### DIRECTIONS
Look through the lines below and extract each one that contains "laid".

┌──

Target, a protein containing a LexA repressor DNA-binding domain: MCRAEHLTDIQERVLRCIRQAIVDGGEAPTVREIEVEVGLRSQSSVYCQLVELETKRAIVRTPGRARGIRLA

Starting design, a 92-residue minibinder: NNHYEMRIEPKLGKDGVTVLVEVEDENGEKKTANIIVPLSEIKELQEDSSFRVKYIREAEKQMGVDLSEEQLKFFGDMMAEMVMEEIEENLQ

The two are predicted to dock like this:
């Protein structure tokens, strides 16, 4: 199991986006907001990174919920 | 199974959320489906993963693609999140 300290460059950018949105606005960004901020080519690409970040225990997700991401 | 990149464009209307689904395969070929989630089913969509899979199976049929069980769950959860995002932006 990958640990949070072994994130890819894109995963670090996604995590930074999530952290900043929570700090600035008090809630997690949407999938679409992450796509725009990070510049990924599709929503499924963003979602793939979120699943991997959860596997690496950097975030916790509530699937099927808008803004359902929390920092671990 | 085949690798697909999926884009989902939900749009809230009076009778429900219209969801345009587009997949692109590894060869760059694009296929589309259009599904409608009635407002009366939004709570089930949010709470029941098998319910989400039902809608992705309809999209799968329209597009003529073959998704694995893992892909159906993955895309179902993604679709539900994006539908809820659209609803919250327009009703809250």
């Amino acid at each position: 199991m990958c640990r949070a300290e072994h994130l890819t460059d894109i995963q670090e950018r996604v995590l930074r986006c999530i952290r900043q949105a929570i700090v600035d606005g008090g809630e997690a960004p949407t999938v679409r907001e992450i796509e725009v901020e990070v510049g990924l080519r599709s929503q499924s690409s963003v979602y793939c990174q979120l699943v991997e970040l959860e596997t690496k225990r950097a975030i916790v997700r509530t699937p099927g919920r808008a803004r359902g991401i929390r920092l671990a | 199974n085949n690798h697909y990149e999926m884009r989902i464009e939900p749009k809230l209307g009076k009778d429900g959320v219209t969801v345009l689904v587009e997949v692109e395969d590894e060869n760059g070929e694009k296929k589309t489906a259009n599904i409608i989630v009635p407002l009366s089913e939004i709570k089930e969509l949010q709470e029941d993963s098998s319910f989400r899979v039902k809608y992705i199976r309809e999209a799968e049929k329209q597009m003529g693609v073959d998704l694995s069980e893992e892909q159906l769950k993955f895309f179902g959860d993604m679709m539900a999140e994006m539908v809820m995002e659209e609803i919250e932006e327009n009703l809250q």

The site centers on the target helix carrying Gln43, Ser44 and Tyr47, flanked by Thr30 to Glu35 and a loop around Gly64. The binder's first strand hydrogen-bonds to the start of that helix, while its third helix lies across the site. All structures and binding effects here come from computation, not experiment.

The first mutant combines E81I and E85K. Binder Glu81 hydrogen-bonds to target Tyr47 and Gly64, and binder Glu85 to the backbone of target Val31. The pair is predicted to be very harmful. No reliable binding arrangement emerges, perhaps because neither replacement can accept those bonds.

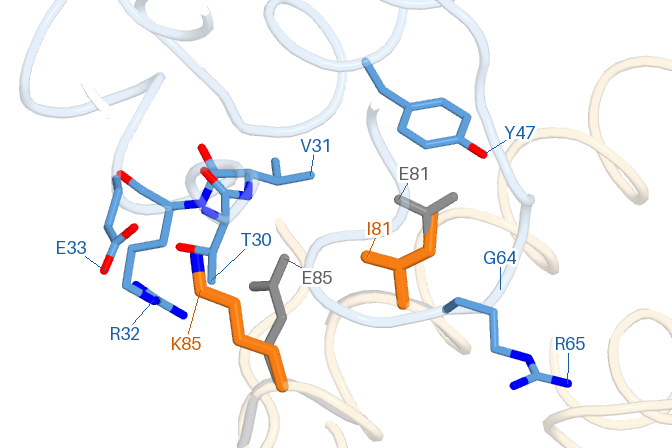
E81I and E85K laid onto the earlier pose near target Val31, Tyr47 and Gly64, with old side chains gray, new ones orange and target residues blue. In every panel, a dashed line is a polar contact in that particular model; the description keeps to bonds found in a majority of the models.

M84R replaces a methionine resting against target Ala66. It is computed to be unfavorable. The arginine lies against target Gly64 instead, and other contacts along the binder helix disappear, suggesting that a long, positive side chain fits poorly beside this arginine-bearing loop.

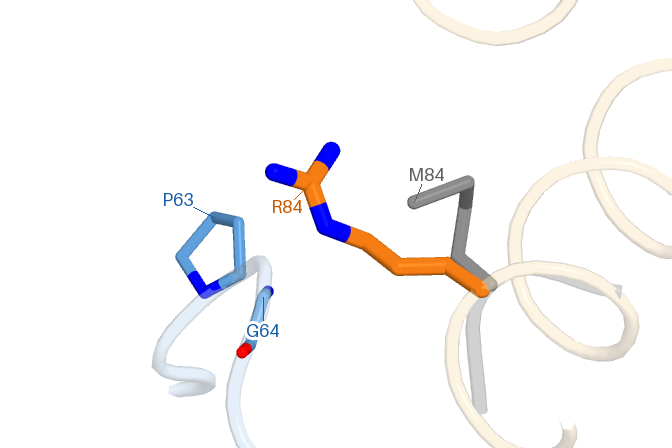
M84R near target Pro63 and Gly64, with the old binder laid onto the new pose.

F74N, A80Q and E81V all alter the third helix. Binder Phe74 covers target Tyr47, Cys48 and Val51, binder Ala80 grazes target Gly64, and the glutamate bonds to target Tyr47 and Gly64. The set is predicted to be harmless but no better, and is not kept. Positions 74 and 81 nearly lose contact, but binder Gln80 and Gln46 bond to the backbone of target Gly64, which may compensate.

└──

### EXERCISE SOLUTION
E81I and E85K laid onto the earlier pose near target Val31, Tyr47 and Gly64, with old side chains gray, new ones orange and target residues blue. In every panel, a dashed line is a polar contact in that particular model; the description keeps to bonds found in a majority of the models.
M84R near target Pro63 and Gly64, with the old binder laid onto the new pose.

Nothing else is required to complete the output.